首页 -> 2003年第6期

有感于张石山的辞职

作者:杜天生




  裱褙者,装饰也。弃之者,不过是扔掉一块面皮。读罢张石山先生的《弃裱褙书》,叫人不能不感叹,当今之世,许多作家的功用,也许只剩下“裱褙”了。
  张先生辞去山西作家协会副主席之事,再一次验证了这一判断。在种种事物强大的挤压下,作家处于夹缝之中。鲁迅当年的孤独同样可以拿来诠释今日诸多作家的处境,因为一个真正的作家是既不会讨好权贵,也不会迎合市场而媚俗的。我很敬佩张先生赤子般的率真,因为他终于扔了这块无意义的面罩,恢复了一个作家的真我之面,不再充当“摆设”,不再沉缅于无聊的“集会”,不再为一些伪作家的折腾而充当点缀,不再辱没作家团体本应有的名誉。
  《弃裱褙书》充满了堂诘诃德式的理想,自然也少不了理想失落后的悲壮和苍凉。对于每个关注新时期文学走向的人来说,大概不会遗忘当年作家的“尊荣”。且不论当年文学创作的纯文学意义上的价值,当年作家精神上的“高贵”“指点江山”的文学气度,是今天的作家无法相比的。随着文学热的不断降温,无数作家弃文而去,游走于权力和市场之中,文学“萎缩”了,作家在精神上也同样“萎缩”了很多。

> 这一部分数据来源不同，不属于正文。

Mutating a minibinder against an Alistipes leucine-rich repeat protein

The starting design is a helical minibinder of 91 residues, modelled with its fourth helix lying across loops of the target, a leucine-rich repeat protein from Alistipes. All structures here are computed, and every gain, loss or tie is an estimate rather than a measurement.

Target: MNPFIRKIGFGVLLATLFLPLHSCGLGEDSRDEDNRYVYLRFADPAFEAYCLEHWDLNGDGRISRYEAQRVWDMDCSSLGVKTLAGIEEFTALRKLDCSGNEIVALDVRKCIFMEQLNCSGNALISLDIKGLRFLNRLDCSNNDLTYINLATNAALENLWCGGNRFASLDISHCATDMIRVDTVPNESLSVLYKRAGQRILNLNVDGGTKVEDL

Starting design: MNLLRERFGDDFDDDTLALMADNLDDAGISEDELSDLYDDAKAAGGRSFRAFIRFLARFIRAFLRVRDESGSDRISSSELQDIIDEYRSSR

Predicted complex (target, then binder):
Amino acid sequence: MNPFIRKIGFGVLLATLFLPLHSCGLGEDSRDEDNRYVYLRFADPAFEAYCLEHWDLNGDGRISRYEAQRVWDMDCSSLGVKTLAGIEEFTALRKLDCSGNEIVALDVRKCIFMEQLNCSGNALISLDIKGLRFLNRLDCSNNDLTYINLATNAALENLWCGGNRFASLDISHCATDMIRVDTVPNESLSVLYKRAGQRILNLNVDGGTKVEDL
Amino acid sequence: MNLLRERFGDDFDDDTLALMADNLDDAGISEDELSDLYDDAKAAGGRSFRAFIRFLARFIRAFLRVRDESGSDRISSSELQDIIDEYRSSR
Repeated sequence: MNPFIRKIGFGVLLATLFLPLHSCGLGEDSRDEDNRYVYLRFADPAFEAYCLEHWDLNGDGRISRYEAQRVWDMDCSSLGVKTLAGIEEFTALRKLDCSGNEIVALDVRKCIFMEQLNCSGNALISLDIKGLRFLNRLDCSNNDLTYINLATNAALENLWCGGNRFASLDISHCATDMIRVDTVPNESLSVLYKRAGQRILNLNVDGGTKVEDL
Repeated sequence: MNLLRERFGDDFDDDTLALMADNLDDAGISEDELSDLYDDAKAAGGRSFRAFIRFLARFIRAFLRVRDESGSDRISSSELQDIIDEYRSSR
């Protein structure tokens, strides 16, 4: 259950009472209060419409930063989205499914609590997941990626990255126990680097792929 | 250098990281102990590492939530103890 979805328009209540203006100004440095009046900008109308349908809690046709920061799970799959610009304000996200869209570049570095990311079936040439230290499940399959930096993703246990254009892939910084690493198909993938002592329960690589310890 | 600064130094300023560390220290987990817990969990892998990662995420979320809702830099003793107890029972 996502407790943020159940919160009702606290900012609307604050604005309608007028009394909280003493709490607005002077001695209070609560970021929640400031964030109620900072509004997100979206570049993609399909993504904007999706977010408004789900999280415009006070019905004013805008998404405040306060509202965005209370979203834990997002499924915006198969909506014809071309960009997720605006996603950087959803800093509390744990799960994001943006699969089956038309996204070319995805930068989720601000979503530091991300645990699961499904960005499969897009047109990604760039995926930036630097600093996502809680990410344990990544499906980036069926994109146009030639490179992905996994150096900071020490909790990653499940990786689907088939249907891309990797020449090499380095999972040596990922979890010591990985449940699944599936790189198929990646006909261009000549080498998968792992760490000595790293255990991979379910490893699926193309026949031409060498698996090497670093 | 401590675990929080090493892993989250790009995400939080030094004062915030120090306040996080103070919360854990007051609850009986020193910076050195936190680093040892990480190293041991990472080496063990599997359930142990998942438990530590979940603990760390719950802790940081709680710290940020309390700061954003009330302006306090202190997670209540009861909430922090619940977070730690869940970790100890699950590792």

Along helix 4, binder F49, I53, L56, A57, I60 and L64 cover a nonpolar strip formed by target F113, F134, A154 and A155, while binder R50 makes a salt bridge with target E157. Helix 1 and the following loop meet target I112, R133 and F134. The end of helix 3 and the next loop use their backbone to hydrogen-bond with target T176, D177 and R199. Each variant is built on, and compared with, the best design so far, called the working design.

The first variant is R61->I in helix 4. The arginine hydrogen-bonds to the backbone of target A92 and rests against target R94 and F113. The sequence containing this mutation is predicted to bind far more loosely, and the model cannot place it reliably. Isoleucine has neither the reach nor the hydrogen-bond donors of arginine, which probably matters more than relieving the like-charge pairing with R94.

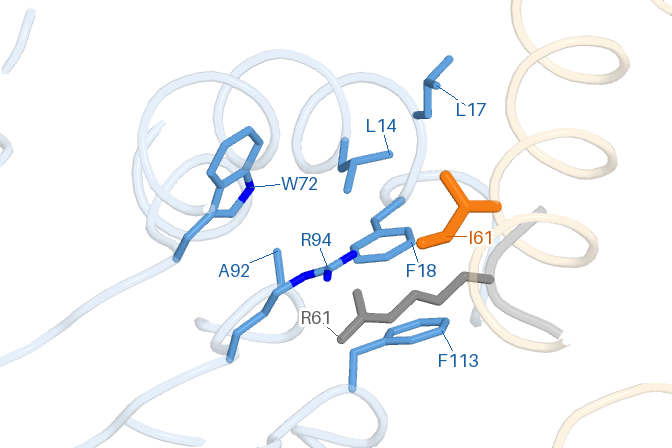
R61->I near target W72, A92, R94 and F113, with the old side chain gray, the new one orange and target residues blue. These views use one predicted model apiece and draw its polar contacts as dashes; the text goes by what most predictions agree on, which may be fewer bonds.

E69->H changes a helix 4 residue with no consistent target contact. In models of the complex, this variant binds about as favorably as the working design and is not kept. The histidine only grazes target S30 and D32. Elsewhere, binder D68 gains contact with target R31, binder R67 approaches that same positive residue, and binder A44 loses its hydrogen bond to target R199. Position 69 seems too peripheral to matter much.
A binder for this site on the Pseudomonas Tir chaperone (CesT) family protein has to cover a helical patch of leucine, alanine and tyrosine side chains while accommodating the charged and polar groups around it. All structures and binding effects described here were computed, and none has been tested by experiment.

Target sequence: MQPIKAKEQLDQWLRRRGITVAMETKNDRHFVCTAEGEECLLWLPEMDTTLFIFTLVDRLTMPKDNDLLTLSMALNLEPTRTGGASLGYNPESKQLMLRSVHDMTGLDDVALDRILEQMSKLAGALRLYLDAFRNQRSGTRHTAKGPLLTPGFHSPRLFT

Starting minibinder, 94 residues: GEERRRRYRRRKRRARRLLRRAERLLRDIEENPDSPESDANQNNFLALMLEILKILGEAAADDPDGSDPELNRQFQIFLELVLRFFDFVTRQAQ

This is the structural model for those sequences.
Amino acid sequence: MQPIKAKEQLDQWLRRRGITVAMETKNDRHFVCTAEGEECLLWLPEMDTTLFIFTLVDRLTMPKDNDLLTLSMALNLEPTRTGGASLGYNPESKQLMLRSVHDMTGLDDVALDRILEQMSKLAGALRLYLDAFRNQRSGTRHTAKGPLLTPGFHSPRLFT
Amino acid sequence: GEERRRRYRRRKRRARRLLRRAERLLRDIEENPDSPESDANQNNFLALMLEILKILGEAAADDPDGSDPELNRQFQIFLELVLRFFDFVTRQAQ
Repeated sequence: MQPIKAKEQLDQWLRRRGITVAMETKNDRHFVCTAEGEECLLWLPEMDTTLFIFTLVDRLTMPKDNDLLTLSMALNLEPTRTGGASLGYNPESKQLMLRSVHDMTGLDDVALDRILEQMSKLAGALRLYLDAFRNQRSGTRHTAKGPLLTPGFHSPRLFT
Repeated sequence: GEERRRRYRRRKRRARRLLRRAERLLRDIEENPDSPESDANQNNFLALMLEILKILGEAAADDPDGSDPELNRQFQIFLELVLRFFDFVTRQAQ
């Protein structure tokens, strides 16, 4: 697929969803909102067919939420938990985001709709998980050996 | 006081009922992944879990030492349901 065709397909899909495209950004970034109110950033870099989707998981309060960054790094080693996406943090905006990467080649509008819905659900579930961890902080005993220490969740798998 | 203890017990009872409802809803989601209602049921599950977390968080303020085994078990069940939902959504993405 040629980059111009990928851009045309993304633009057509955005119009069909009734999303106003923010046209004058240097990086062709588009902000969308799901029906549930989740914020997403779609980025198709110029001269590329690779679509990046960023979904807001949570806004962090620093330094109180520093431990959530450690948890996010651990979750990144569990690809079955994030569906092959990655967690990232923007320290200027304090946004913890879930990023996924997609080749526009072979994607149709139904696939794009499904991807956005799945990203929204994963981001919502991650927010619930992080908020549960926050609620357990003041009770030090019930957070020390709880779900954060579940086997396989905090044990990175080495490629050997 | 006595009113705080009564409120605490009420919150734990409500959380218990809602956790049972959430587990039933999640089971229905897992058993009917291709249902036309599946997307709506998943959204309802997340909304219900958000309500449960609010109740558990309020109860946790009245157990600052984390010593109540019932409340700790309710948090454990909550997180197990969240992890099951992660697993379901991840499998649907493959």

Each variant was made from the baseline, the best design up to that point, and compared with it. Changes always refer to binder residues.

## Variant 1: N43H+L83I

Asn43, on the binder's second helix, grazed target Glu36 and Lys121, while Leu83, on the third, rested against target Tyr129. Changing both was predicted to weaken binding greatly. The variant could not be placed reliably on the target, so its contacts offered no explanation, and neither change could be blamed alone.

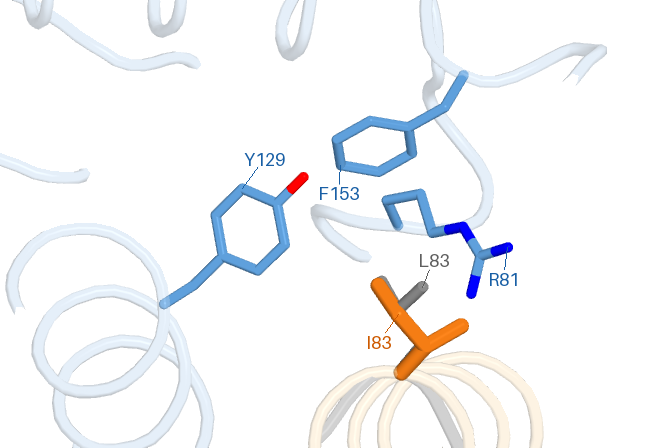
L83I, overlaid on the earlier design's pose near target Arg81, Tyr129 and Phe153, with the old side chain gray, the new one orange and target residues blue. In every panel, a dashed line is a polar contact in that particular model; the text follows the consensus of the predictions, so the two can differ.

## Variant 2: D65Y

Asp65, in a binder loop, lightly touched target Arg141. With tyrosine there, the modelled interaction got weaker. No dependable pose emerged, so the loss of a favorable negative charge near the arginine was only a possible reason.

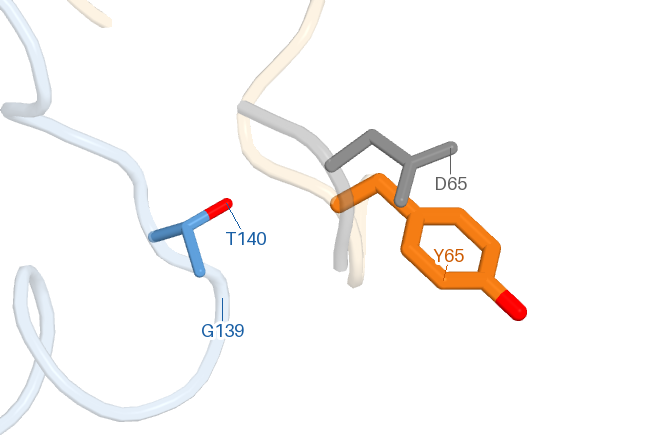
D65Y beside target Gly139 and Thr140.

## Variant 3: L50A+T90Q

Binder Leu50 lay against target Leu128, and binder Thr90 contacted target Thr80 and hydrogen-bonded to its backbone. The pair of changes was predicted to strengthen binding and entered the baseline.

  张先生的辞职不会惊动无数安于现实的作家,这是“傻子”和“聪明人”的区别所在。中国的文坛充斥了“聪明”的文人,他们能适应各种环境,文学对他们而言常常成为工具,成为闯荡官场和市场的敲门砖。也只有张先生这样的“傻子”才会去揭别人的“短”,才会揭开遮羞布露出真实让大家害羞。在不少作家团体内,捞官的捞官,充当“摆设”的当“摆设”,写东西的写东西,大家相安无事,不是挺好吗?张石山又何必去搅扰大家,去充当那个不讨好的“傻子”?团体成了“衙门”,咱去找市场去,可以利用纯文学的潜在价值去搞名利双收的影视文学、网络文学、时尚文学、民间文学……嘛,找回被它们瓜分殆尽的纯文学地盘。但张先生的文学理想仍未破灭,仍想坚守一个作家应有的“高贵精神”,不想在世俗中沉沦,所以才有这次“孤独”的呐喊。

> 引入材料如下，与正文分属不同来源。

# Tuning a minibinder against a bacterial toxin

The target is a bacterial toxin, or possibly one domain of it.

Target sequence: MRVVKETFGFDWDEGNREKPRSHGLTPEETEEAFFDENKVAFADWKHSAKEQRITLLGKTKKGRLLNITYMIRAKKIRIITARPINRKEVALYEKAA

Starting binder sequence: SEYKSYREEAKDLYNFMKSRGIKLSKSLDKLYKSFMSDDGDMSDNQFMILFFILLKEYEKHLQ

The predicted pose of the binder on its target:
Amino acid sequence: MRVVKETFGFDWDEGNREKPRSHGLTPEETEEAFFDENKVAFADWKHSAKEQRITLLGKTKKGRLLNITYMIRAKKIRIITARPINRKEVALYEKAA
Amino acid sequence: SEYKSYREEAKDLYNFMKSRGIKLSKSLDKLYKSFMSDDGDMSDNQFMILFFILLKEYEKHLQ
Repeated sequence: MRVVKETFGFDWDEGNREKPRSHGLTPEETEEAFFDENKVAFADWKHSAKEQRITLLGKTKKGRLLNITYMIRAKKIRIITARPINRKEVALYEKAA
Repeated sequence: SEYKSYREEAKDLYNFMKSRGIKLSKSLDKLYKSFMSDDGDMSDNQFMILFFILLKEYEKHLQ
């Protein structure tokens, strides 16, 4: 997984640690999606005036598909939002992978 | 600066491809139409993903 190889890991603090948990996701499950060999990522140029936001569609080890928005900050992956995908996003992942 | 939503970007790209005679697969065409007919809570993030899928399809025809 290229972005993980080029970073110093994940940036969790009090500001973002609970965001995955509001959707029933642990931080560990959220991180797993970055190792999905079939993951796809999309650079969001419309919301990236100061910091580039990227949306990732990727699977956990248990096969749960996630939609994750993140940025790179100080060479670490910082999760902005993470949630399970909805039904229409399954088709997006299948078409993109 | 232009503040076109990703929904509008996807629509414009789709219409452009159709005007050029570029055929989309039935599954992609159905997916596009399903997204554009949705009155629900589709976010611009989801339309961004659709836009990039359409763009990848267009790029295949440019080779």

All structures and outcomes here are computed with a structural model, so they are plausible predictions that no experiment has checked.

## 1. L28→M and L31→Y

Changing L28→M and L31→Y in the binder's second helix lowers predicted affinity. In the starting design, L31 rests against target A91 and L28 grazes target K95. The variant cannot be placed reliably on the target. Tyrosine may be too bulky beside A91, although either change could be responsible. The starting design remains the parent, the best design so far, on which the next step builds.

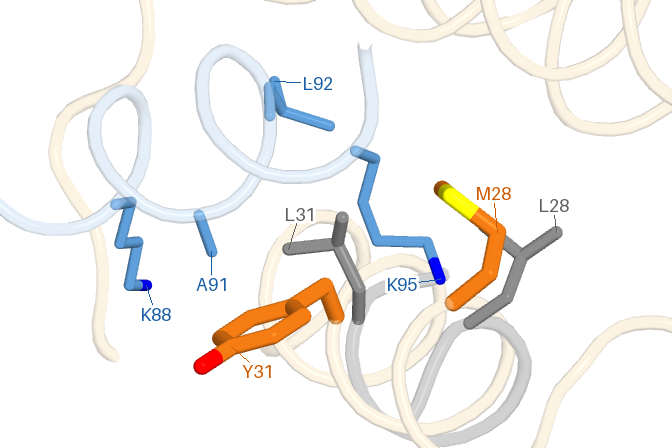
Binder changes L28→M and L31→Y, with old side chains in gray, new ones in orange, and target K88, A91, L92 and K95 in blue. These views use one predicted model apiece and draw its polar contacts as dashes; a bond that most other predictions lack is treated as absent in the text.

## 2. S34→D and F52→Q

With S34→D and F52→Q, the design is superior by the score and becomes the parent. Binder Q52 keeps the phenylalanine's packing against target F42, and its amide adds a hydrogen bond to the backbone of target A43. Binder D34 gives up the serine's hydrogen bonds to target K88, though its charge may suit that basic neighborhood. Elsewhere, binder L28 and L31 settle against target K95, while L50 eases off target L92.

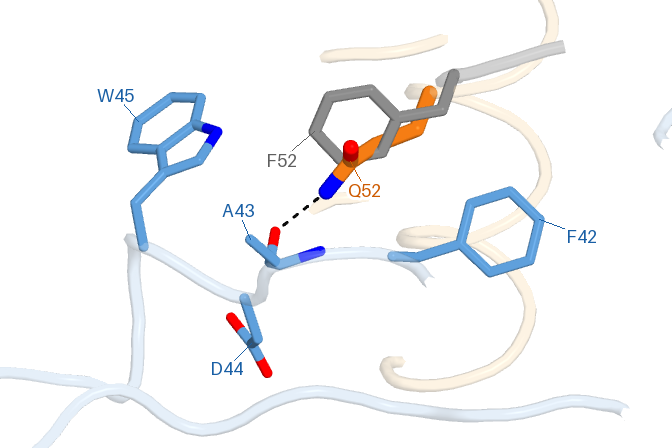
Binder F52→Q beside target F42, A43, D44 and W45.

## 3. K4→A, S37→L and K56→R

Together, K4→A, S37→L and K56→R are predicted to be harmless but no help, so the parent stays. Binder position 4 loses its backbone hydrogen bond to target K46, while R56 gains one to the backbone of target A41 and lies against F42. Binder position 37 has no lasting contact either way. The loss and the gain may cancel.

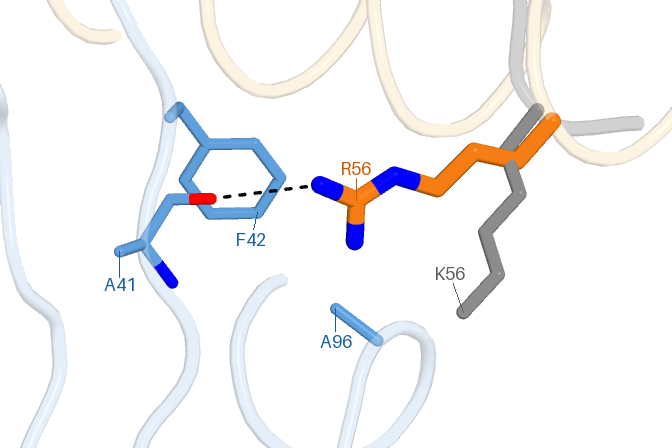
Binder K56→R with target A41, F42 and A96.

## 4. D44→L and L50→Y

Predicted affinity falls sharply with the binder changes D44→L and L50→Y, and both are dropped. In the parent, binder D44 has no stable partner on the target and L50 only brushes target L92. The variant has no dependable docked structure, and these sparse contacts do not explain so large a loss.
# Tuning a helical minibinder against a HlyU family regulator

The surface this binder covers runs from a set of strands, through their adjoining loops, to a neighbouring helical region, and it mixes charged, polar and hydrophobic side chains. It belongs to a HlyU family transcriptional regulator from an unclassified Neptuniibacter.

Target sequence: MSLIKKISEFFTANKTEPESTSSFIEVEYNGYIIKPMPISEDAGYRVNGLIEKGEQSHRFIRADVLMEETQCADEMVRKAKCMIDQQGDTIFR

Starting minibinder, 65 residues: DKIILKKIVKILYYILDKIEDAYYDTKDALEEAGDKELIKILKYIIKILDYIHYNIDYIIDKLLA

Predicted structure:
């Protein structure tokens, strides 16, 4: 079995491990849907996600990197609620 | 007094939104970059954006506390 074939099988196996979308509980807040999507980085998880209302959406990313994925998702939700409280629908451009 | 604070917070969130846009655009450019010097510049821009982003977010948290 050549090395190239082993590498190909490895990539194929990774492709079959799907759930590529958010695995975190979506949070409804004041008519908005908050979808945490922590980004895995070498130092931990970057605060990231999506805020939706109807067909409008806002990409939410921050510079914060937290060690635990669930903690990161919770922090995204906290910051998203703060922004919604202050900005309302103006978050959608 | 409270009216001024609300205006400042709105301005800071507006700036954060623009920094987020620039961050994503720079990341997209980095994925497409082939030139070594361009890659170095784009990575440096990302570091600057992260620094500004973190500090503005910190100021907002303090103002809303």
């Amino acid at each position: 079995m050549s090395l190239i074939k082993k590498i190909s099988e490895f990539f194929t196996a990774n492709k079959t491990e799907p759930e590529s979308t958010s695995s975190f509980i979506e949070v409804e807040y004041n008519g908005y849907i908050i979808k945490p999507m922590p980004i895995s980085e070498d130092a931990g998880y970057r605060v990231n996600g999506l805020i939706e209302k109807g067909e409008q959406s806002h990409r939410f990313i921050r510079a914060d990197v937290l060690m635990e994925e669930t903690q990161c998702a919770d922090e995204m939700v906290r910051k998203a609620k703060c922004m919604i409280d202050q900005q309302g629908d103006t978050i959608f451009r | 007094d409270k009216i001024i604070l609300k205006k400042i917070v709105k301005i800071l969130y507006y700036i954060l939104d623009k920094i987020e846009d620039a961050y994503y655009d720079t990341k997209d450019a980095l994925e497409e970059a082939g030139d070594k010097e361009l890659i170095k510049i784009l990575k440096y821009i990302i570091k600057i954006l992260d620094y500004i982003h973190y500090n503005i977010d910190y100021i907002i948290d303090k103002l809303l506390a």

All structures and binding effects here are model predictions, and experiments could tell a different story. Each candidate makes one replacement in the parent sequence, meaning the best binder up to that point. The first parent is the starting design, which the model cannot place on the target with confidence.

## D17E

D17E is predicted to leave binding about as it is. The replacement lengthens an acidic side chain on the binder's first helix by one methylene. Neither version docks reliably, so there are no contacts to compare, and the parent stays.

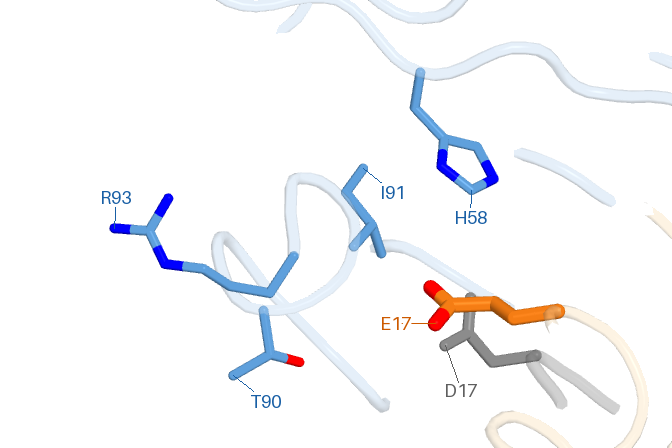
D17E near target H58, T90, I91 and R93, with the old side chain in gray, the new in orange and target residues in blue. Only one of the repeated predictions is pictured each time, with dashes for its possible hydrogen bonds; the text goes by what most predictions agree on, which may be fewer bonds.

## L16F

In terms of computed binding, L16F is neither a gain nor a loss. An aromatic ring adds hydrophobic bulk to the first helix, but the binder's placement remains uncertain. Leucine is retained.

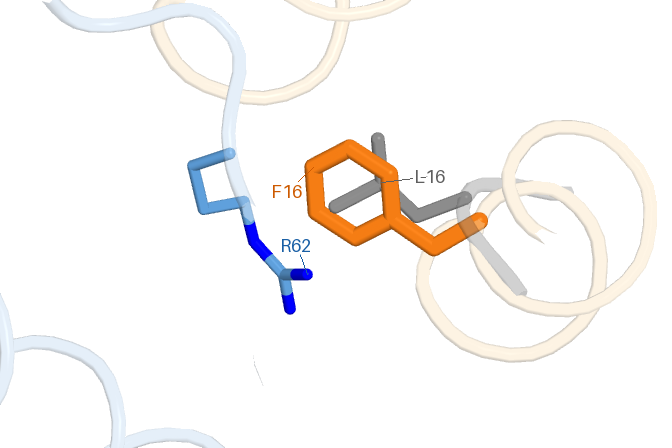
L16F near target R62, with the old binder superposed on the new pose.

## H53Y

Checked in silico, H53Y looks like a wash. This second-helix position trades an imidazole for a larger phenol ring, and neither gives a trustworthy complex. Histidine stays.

  作家的边缘化和非职业化也许是一种趋势,这一点并不可怕,可怕的是作家精神和文学主体意识的边缘化。媚权与媚俗是适应社会和市场的同义语,文学价值的边缘化就是放弃文学的独立价值而参与到世俗的合唱中。从《离骚》到《将进酒》到《呐喊》都是孤独者的独唱。今天,无论社会怎样喧嚣,独立的真实的真正文学品格的声音,仍然是最宝贵的。只要文坛还存在这样的声音,文坛就还有希望。